In Canada, smoking prevalence is around eleven percent nationally, but among people with serious mental illness it's above forty percent. Among Indigenous populations it's above thirty percent. Among people in the lowest income quintile it's more than double the national average. These are people for whom "just quit" advice is laughably inadequate.
Because the smoking isn't just a bad habit — it's self-medication, or it's embedded in a life with chronic stress and few alternatives for relief.
And the cessation tools we've developed were largely tested on middle-class, mentally healthy populations. Nicotine replacement therapy works, but it works better when you have stable housing, disposable income, and access to healthcare. The hardcore smoker population doesn't reliably have those things. So the policy challenge shifts from awareness — they know it's killing them — to addiction treatment and social support.
Which is much harder and more expensive than putting warning labels on packages.
New Zealand tried to solve this with their smokefree generation law — banning cigarette sales to anyone born after two thousand eight. It was world-leading legislation when it passed.
Then they walked it back.
Partially repealed in twenty twenty-six. The black market grew faster than anyone anticipated. Organized crime moved in. The government lost tax revenue. And there was a genuine political backlash from people who saw it as nanny-state overreach, even though the public health rationale was sound.
The black market problem is the unspoken variable in a lot of tobacco policy. Raise taxes high enough, and you create an incentive for smuggling that can completely undermine the public health goal.
It's not theoretical. In some Canadian provinces, contraband cigarettes are estimated to be thirty to forty percent of the market. In the UK, illicit tobacco is about fifteen percent. Once that infrastructure exists — the supply chains, the distribution networks — it doesn't just go away when you adjust policy.

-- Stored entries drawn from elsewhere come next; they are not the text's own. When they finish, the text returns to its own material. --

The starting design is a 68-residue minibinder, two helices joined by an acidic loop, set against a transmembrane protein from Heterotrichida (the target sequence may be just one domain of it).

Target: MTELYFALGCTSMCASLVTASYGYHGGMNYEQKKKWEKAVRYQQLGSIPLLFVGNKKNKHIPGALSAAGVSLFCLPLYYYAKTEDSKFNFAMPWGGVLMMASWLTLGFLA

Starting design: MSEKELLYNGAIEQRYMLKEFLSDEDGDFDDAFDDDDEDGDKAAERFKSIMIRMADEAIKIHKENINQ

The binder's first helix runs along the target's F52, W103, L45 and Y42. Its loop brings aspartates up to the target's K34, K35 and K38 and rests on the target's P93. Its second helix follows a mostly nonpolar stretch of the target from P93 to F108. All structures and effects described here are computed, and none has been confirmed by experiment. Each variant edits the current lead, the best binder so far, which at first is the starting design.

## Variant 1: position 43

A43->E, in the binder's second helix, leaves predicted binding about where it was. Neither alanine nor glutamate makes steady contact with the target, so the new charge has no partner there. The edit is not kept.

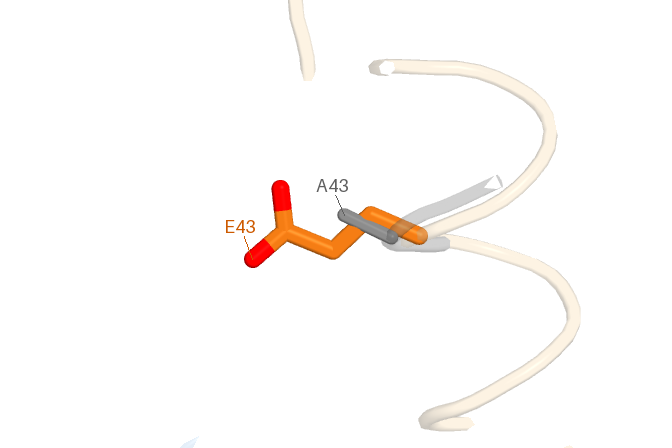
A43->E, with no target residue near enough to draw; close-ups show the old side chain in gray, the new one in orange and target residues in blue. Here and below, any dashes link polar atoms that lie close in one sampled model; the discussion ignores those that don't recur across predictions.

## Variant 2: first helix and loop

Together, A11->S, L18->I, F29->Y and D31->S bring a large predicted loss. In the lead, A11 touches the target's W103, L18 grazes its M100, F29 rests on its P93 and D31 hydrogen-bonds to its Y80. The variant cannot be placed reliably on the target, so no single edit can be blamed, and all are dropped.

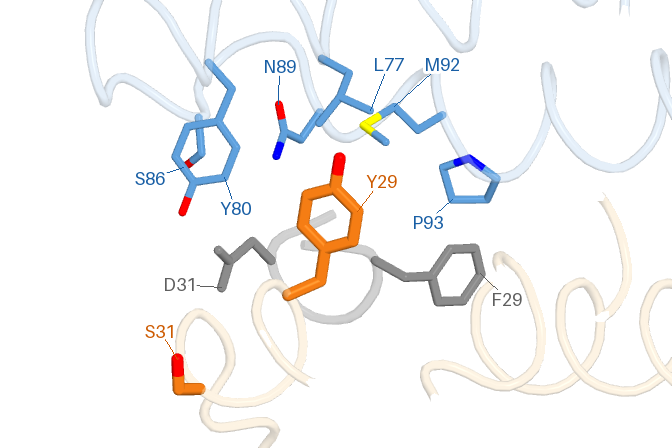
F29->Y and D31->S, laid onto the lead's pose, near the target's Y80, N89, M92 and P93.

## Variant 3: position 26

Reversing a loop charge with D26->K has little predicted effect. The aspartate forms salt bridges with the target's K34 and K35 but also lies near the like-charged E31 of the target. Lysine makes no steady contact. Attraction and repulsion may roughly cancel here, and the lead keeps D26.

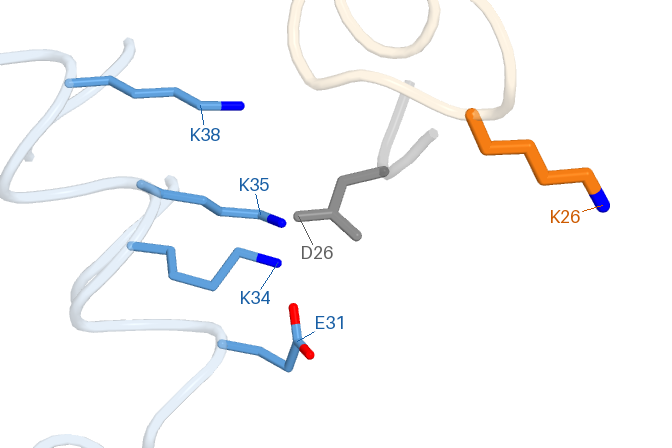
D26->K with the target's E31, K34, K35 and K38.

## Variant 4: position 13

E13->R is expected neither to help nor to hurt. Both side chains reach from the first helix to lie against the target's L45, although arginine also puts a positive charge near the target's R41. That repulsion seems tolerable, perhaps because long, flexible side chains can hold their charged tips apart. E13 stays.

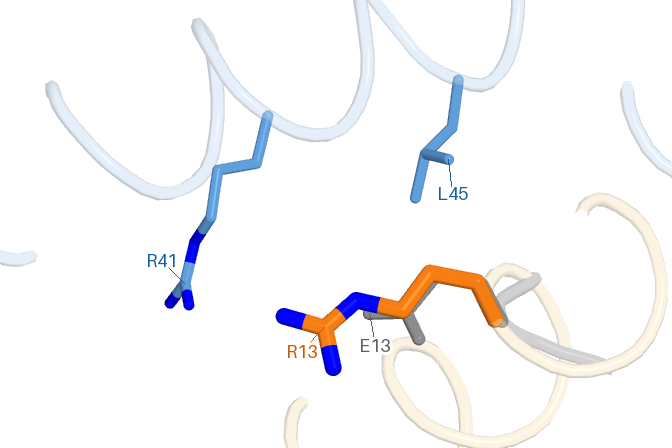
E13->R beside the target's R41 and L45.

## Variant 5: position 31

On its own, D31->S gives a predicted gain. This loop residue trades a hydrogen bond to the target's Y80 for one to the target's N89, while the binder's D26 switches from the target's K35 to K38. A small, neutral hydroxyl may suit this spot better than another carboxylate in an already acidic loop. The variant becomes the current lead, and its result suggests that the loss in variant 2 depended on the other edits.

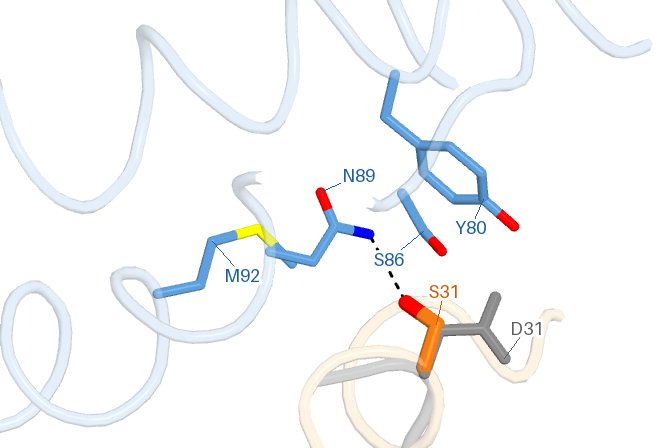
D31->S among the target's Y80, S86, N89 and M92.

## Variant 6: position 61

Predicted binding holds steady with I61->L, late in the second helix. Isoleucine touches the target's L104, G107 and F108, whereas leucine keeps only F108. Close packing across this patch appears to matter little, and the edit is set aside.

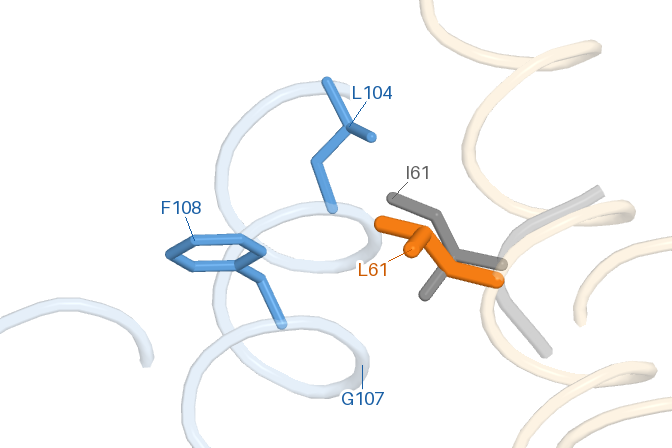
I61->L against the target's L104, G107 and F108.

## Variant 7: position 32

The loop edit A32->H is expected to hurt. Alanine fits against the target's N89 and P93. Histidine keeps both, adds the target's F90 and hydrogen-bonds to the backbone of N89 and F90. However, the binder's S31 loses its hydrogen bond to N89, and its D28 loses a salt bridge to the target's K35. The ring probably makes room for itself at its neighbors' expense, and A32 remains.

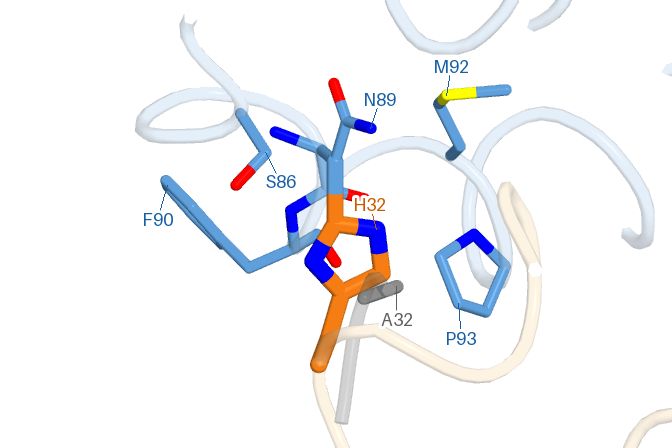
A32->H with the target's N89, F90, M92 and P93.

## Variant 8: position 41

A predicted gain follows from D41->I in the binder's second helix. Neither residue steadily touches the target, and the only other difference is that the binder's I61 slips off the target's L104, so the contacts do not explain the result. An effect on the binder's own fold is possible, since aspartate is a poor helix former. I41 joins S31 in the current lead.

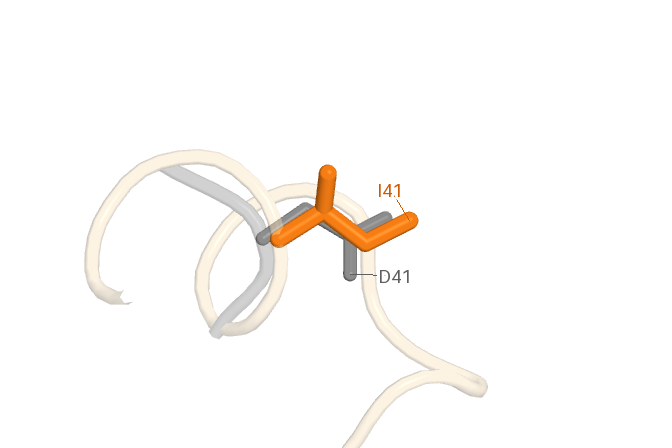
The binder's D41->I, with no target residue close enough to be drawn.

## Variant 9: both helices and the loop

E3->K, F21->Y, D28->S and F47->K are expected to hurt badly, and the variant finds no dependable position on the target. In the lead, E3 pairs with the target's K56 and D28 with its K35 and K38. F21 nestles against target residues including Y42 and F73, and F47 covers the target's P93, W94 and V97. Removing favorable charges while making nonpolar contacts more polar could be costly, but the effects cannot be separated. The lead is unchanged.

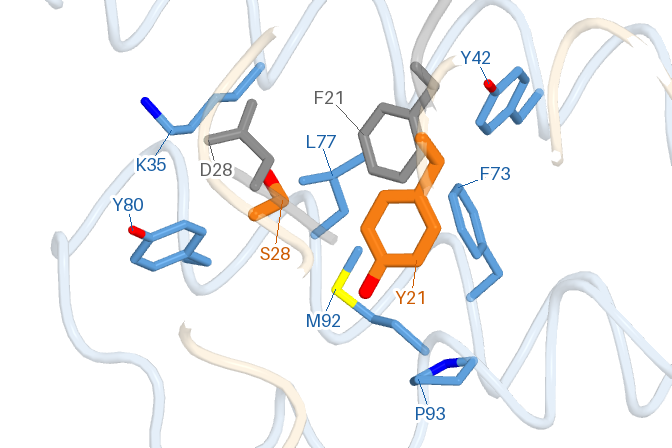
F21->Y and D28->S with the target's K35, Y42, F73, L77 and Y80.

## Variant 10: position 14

It becomes a parallel economy.
To recap the counter-trends so far: youth smoking in Israel driven by waterpipe and weak enforcement, rising female smoking in countries like Indonesia driven by industry marketing, and a hardcore smoker population in high-income countries that's resistant to conventional cessation tools. That's three distinct mechanisms, all hidden by the global headline number.
There's a fourth one that's even more complicated: novel nicotine products. E-cigarettes, heated tobacco, nicotine pouches. These are reshaping the landscape faster than regulators can keep up.
Let's dig into that. Are these products a solution or a new problem?
Both, depending on who you ask and which data you trust. Let's start with the case for them as a solution. Sweden has the lowest smoking rate in the European Union at five point six percent. The main reason is snus — oral tobacco pouches that have been used there for generations. Swedish men switched from cigarettes to snus in large numbers, and the result is the lowest rate of lung cancer and smoking-related mortality in Europe.
There's a tradeoff.
Oral cancer rates in Sweden are higher than the EU average. Not catastrophically higher, but measurably so. So you're trading lung cancer deaths for oral cancer cases. On net, public health experts generally agree that snus is far less harmful than smoking — Public Health England's twenty twenty-five estimate is that e-cigarettes are ninety five percent less harmful than combustible cigarettes — but "less harmful" isn't the same as "harmless.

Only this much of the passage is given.